In under a month, there have been 4,500 cases and 70 deaths from cholera in Borno State’s capital Maiduguri, where the number of cases continues to rise.
MSF provided assistance during a previous cholera outbreak in Maiduguri in 2010 and set up a 120-bed cholera treatment centre (CTC) in the town’s hospital. Due to this latest epidemic, MSF has decided to re-open the CTC and increase the number of beds to 150.
Eight MSF staff members, working in cooperation with Ministry of Health personnel, are providing care for the most serious cases and have treated 1,912 people so far.
MSF has also set up five preventive oral rehydration points in several of the town’s districts. Easy to install, these give people access to oral rehydration solutions. Action Contre la Faim/Action Against Hunger (ACF) is looking into assisting with water, hygiene and sanitation activities.
Cholera epidemics are frequent in Nigeria, an outbreak occurred in Bauchi state, also in the north east of the country, in January this year. MSF teams were able to provide treatment in a CTC to 8,500 of the 15,500 people who contracted the disease.
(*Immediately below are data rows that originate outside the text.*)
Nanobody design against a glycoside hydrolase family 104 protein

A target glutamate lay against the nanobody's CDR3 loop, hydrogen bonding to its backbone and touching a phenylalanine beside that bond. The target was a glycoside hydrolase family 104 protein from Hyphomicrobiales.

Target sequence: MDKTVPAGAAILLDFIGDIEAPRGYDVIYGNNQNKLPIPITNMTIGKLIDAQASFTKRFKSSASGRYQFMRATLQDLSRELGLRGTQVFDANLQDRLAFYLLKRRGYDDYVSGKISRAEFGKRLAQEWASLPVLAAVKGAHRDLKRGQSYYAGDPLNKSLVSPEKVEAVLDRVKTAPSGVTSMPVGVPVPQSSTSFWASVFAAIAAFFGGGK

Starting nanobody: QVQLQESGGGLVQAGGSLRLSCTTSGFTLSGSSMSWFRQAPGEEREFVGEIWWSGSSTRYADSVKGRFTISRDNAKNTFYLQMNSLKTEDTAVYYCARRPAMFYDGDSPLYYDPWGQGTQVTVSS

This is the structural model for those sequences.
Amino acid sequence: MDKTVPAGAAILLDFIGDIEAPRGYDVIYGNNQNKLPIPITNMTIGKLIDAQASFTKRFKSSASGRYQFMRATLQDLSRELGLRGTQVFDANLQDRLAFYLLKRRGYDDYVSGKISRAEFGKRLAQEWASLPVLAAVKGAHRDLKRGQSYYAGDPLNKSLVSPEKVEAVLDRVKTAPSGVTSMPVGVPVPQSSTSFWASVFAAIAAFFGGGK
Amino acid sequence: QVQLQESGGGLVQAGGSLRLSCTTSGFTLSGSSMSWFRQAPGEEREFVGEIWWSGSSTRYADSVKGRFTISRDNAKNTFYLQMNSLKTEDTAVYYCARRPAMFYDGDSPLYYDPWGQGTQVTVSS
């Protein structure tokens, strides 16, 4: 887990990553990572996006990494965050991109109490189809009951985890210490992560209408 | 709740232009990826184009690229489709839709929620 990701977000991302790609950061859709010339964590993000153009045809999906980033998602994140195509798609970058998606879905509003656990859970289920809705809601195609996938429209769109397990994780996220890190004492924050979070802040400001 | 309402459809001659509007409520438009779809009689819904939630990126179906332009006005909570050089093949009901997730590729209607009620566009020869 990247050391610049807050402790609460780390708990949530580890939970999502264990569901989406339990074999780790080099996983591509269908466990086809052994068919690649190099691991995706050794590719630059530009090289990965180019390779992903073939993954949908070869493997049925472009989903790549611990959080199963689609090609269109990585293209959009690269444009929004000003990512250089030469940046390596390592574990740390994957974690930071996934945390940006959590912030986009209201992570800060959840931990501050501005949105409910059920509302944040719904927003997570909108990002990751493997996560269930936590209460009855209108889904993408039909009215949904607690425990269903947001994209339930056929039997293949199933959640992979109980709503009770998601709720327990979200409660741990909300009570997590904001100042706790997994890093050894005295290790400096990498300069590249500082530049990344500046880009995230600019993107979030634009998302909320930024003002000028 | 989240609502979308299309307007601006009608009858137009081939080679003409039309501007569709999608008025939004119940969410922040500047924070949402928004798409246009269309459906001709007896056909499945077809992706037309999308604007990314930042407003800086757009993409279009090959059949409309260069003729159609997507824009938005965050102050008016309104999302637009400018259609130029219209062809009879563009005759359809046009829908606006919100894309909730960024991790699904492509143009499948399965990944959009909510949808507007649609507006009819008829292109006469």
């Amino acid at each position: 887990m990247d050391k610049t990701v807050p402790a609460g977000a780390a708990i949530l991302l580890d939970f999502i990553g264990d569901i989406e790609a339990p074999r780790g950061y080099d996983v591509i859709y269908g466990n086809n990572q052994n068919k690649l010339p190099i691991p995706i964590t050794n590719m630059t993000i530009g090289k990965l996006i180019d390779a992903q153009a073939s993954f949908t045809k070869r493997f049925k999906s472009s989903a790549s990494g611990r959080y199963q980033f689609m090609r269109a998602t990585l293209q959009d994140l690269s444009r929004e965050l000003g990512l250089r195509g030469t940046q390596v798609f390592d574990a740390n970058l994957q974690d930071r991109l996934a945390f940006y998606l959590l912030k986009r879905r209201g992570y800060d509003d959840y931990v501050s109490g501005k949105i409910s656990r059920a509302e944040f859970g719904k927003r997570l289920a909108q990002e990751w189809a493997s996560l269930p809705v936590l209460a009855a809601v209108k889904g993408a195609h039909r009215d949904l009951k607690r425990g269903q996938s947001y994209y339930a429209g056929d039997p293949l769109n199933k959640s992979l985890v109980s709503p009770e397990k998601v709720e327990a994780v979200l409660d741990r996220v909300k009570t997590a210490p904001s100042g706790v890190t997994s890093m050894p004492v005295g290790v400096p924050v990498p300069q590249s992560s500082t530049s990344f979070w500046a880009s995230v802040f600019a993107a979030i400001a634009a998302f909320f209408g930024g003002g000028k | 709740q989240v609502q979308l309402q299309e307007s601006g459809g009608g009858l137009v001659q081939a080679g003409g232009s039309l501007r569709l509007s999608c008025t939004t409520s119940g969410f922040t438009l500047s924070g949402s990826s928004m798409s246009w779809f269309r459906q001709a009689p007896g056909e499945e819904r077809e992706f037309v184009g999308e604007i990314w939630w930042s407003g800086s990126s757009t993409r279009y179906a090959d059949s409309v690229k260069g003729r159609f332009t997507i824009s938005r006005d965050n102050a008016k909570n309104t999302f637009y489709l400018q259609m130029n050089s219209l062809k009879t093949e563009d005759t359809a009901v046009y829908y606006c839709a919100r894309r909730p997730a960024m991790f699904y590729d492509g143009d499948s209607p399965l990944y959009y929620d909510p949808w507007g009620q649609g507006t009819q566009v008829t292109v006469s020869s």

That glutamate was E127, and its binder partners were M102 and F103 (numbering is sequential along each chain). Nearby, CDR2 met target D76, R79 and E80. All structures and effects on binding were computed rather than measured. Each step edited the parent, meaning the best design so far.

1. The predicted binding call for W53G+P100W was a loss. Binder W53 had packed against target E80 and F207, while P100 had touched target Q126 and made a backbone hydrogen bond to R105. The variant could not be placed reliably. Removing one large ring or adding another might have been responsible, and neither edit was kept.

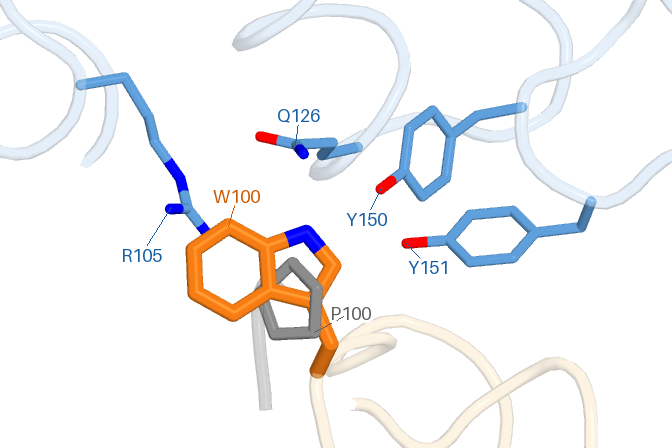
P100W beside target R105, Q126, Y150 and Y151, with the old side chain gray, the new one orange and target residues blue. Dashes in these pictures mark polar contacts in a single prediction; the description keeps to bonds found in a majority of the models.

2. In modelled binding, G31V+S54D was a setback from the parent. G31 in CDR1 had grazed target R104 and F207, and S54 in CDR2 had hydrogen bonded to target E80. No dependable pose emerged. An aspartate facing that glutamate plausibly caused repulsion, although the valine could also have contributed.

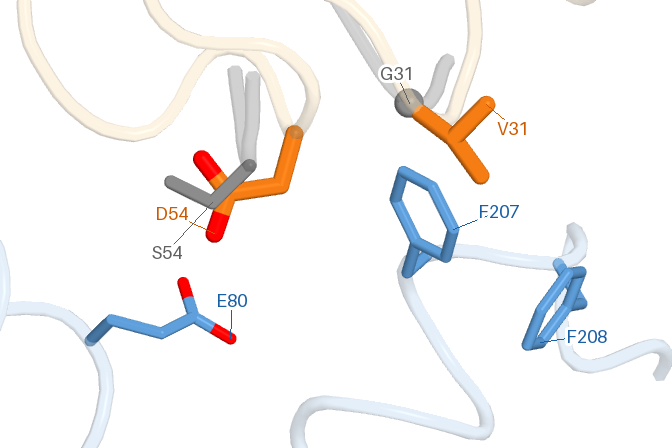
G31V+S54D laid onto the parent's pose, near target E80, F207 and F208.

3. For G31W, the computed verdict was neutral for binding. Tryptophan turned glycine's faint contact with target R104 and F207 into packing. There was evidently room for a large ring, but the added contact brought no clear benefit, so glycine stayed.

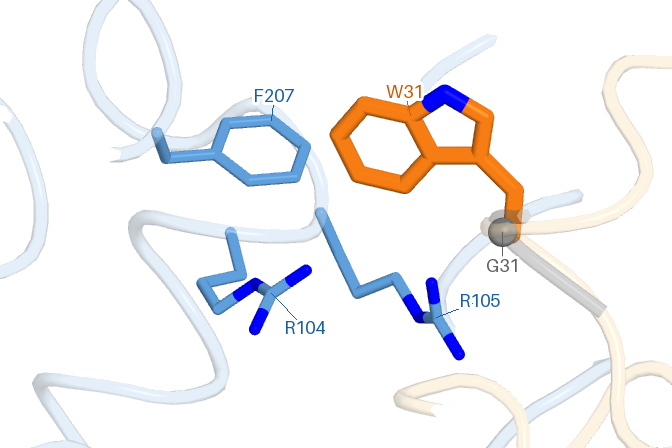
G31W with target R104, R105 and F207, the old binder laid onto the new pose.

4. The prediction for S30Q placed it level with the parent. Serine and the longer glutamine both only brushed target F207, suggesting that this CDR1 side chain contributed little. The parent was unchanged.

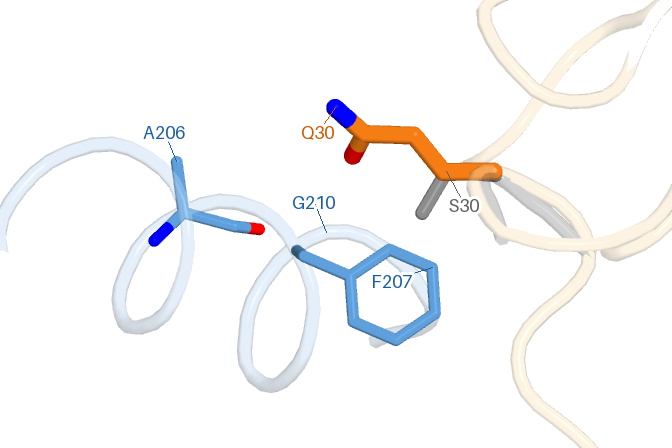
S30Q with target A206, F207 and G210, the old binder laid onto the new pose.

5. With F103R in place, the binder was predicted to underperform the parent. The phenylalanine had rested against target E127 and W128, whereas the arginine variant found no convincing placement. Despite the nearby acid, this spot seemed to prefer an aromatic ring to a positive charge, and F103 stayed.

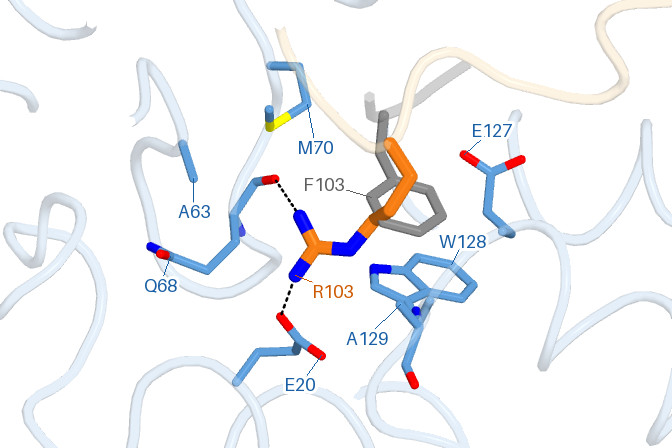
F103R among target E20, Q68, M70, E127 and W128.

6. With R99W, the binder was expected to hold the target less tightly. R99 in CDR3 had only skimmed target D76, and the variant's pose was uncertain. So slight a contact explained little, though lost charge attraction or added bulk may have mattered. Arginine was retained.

Three to five million people globally fall victim to cholera every year. An acute infection of the intestine, cholera is highly contagious and is transmitted by ingesting food and water contaminated by the bacterium or faeces.
The disease kills 100,000 to 120,000 people every year – among which young children and the elderly are particularly at risk. Cholera often occurs in over-crowded places where clean water, refuse collection and lavatories are lacking or inadequate.
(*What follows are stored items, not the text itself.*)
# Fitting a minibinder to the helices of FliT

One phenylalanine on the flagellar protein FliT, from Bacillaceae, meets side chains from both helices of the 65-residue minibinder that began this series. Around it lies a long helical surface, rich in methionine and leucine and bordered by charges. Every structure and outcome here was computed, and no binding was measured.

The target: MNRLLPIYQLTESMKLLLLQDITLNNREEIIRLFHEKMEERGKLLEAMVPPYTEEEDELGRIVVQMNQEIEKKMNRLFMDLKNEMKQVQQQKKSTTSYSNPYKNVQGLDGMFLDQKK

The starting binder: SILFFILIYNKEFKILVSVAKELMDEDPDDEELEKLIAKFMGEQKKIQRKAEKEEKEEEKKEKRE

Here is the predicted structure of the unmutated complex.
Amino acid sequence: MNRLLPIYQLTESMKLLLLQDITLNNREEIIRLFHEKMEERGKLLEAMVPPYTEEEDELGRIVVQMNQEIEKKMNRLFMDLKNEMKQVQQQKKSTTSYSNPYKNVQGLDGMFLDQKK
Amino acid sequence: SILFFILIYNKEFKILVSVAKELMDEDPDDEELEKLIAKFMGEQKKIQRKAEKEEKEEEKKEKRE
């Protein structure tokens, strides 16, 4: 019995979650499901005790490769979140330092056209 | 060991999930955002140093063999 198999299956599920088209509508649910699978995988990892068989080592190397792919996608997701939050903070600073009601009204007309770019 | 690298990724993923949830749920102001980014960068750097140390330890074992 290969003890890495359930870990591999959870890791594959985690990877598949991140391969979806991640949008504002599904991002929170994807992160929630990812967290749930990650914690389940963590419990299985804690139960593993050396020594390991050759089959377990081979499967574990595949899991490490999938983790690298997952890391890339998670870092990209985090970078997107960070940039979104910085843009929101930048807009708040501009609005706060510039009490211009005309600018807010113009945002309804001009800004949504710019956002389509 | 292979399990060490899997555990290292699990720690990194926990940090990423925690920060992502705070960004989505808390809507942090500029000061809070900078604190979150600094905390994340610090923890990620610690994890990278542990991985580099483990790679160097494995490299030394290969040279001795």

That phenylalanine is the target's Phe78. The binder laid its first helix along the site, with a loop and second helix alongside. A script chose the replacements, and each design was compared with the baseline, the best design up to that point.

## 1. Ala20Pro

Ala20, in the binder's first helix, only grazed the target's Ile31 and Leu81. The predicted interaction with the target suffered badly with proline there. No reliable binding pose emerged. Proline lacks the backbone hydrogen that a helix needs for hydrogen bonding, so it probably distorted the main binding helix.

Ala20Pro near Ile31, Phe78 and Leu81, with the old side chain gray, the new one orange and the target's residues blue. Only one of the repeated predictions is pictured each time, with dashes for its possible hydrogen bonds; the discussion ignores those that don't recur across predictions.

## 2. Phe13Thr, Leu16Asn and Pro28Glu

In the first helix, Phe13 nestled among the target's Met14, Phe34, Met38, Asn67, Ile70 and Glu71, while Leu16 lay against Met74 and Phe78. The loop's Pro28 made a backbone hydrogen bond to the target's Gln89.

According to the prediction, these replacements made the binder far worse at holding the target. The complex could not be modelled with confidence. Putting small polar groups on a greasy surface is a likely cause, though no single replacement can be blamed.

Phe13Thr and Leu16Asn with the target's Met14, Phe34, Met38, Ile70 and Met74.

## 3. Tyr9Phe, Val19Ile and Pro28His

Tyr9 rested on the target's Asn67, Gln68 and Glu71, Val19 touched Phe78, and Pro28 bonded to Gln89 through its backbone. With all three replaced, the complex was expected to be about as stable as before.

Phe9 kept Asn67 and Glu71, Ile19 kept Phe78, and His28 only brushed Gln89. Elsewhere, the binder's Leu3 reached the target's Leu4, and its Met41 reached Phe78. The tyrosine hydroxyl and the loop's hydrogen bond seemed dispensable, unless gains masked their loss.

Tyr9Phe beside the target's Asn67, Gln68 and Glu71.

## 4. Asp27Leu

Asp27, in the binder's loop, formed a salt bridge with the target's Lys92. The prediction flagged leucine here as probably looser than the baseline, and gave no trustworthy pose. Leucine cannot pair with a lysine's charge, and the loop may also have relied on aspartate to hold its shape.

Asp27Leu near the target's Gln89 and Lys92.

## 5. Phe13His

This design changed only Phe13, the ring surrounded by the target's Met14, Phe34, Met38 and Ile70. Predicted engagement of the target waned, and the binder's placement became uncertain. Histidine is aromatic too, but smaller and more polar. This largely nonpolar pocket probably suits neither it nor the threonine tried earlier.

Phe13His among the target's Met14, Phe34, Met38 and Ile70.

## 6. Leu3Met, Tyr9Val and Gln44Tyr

Principal symptoms of cholera are watery diarrhoea and vomiting, which can rapidly lead to severe dehydration and amongst the most vulnerable, death.
Despite its severity, cholera is easy to cure if it is treated promptly. Treatment consists of replacing lost fluids and salts to prevent dehydration—rehydration salts are administered orally.
Very seriously ill patients must be admitted to hospital and some may require up to eight to twelve litres of intravenous fluids a day as well as antibiotics. In spite of the speed at which the symptoms appear, recovery can be just as spectacular as, after only a few days of treatment, the bacteria disappear and patients return to good health.
In May 2013, the government declared a state of emergency in Borno, Yobe and Adamawa States after the radicalisation of Islamist movement Boko Haram, particularly active in the north east of Nigeria.
MSF initiated a first intervention in Borno State after an attack on the town of Baga in May 2013 but was quickly forced to close down its activities because of the mounting insecurity.
Sometime later, an exploratory mission was carried out in Chibok in the south of the state and 3,760 people were treated. Over half were children under the age of five, many of whom were suffering from malnutrition. After working in the area for ten weeks, in October 2013 operations had to be suspended yet again for security reasons.
MSF returned to Maiduguri again in May 2014 and is providing support to both permanent and mobile medical clinics in two of the town’s three displaced persons camps. These camps host refugees who have fled from Boko Haram attacks in the surrounding region.
There are now 58,000 people living in the three camps and the National Emergency Management Agency (NEMA) estimates that the total number of displaced people is 350,000.
MSF is able to continue its work combatting the cholera epidemic in the town as it has not been subjected to attack for some time and the situation is calm. Yobe, Borno and Adamawa States are extremely remote and the restrictions on people getting in and out are taking their toll on trade and the local economy.
In Borno State, access to healthcare is wholly inadequate for displaced people, Maiduguri’s vulnerable inhabitants and the population in general.